Até meados de 1970 o local abrigou um palacete e uma escola. Até 2019, o terreno pertencia a duas construtoras que fizeram um acordo com a prefeitura numa mediação do Ministério Público. O investimento para a implantação do Parque Augusta gira em torno de R$ 11 milhões, custos que serão de responsabilidade das duas construtoras que, em troca, poderão erguer empreendimentos na capital paulista.

*Com informações da Agência Brasil

Câmara aprova nome de Bruno Covas para o Parque Augusta

Bruno Covas morreu em maio deste ano (Divulgação)

A Câmara dos Vereadores de São Paulo aprovou nesta quarta (25) o projeto de lei que nomeia o Parque Augusta, localizado no centro da capital paulista, em homenagem ao ex-prefeito Bruno Covas, que morreu em maio deste ano. 

O PL 299/2021, assinado pelo vereador Rodrigo Goulart (PSD), segue para sanção do prefeito, Ricardo Nunes. 

A homenagem no nome do parque foi anunciada por Ricardo Nunes em julho, em sua entrevista no Roda Viva

“Preservar na memória dos paulistanos o nome de Bruno Covas é ato de reconhecimento e respeito ao prefeito que buscou administrar com boa-fé, boa-vontade e coragem diante de um dos cenários mais dramáticos da vida da cidade, em razão da pandemia, e de sua própria vida, em razão da moléstia de que foi acometido e diante da qual não esmoreceu um só instante”, justifica o projeto de lei. 

Por TV Cultura

Acordo para construir Parque Augusta é homologado

Camila Bohem/Agência Brasil

(Elaine Patricia Cruz/Agência Brasil)

A juíza da 13ª Vara da Fazenda Pública Maria Gabriella Pavlópoulos Spaolonzi homologou quinta-feira (20) o acordo entre a prefeitura, o Ministério Público do Estado de São Paulo (MP) e empresas para a construção do Parque Augusta, no centro da capital paulista. As obras devem começar em cerca de quatro meses, contados a partir da homologação.

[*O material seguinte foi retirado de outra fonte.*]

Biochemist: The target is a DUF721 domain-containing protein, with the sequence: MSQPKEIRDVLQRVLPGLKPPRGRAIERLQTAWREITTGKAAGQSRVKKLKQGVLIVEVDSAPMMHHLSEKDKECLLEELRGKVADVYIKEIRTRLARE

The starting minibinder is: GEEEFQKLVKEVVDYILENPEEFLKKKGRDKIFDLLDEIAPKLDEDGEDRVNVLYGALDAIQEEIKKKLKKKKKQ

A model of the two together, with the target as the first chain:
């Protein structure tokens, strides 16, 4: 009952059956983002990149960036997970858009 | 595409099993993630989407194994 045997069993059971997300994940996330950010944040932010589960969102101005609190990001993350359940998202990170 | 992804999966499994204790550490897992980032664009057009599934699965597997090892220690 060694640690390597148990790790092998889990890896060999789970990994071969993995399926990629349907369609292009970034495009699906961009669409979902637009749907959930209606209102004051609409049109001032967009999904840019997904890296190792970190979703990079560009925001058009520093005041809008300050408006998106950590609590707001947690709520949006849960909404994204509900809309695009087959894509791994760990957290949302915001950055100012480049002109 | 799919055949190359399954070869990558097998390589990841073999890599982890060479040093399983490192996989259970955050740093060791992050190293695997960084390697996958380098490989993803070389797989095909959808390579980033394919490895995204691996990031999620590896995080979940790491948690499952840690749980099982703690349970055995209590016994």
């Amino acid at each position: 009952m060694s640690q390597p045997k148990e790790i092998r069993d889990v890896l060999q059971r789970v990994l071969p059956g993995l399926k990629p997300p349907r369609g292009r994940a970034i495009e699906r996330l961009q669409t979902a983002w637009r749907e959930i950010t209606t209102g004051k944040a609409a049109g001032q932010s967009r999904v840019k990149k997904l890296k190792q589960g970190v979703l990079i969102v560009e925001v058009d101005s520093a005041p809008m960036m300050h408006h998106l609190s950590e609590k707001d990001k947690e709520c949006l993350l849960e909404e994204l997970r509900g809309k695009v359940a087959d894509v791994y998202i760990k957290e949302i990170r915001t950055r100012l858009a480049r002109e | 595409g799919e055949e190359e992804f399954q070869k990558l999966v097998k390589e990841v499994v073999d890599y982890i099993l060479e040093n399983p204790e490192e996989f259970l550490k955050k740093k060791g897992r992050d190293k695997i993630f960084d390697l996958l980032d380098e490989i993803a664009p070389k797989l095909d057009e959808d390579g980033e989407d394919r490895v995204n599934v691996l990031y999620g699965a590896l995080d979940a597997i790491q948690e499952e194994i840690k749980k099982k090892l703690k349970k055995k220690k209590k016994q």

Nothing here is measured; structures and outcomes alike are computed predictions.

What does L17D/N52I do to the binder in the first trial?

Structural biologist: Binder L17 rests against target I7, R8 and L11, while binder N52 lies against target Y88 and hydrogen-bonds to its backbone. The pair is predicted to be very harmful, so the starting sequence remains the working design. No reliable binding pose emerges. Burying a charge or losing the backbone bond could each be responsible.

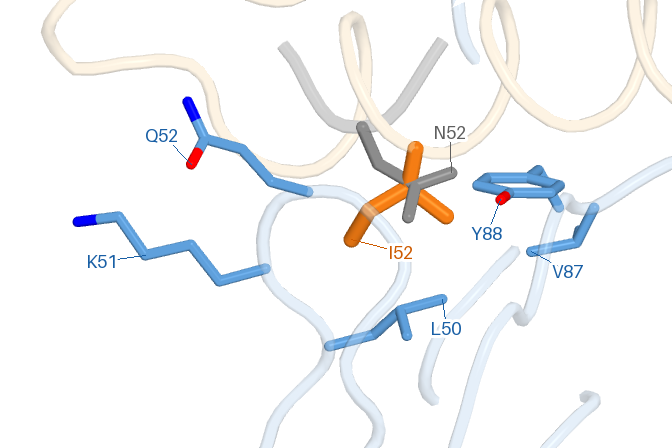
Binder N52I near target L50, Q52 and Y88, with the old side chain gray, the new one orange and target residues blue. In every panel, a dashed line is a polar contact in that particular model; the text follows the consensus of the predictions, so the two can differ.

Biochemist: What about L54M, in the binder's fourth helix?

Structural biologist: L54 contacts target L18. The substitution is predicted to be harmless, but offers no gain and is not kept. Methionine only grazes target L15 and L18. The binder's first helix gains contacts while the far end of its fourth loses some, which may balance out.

De acordo com o texto validado pela Justiça, as empresas Flamingo e Albatroz doarão os imóveis que formam o Parque Augusta ao município de São Paulo e receberão títulos denominados TDC – transferência de direito de construir. No lugar de fazer a permuta da área por um terreno público, a prefeitura vai repassar títulos de potencial construtivo às construtoras donas do espaço do parque para que utilizem em outros imóveis a área que poderiam construir no lote do parque.

“O clamor social foi trazido aos autos. Associações diversas, inclusive admitidas como amicus curiae por este Juízo, desvendaram o anseio pela preservação da mesma área. E foram mais além. Revelaram a necessidade da instituição de um parque aberto ao povo, com a preservação da área verde”, escreveu a juíza na decisão.

Para extinguir o processo de uma ação civil pública proposta em 2015 pelo MP em relação à mesma área, as duas empresas pagarão indenização de R$ 9.850.000, dos quais R$ 6.250.000 em serviços de construção do parque e do boulevard da Rua Gravataí.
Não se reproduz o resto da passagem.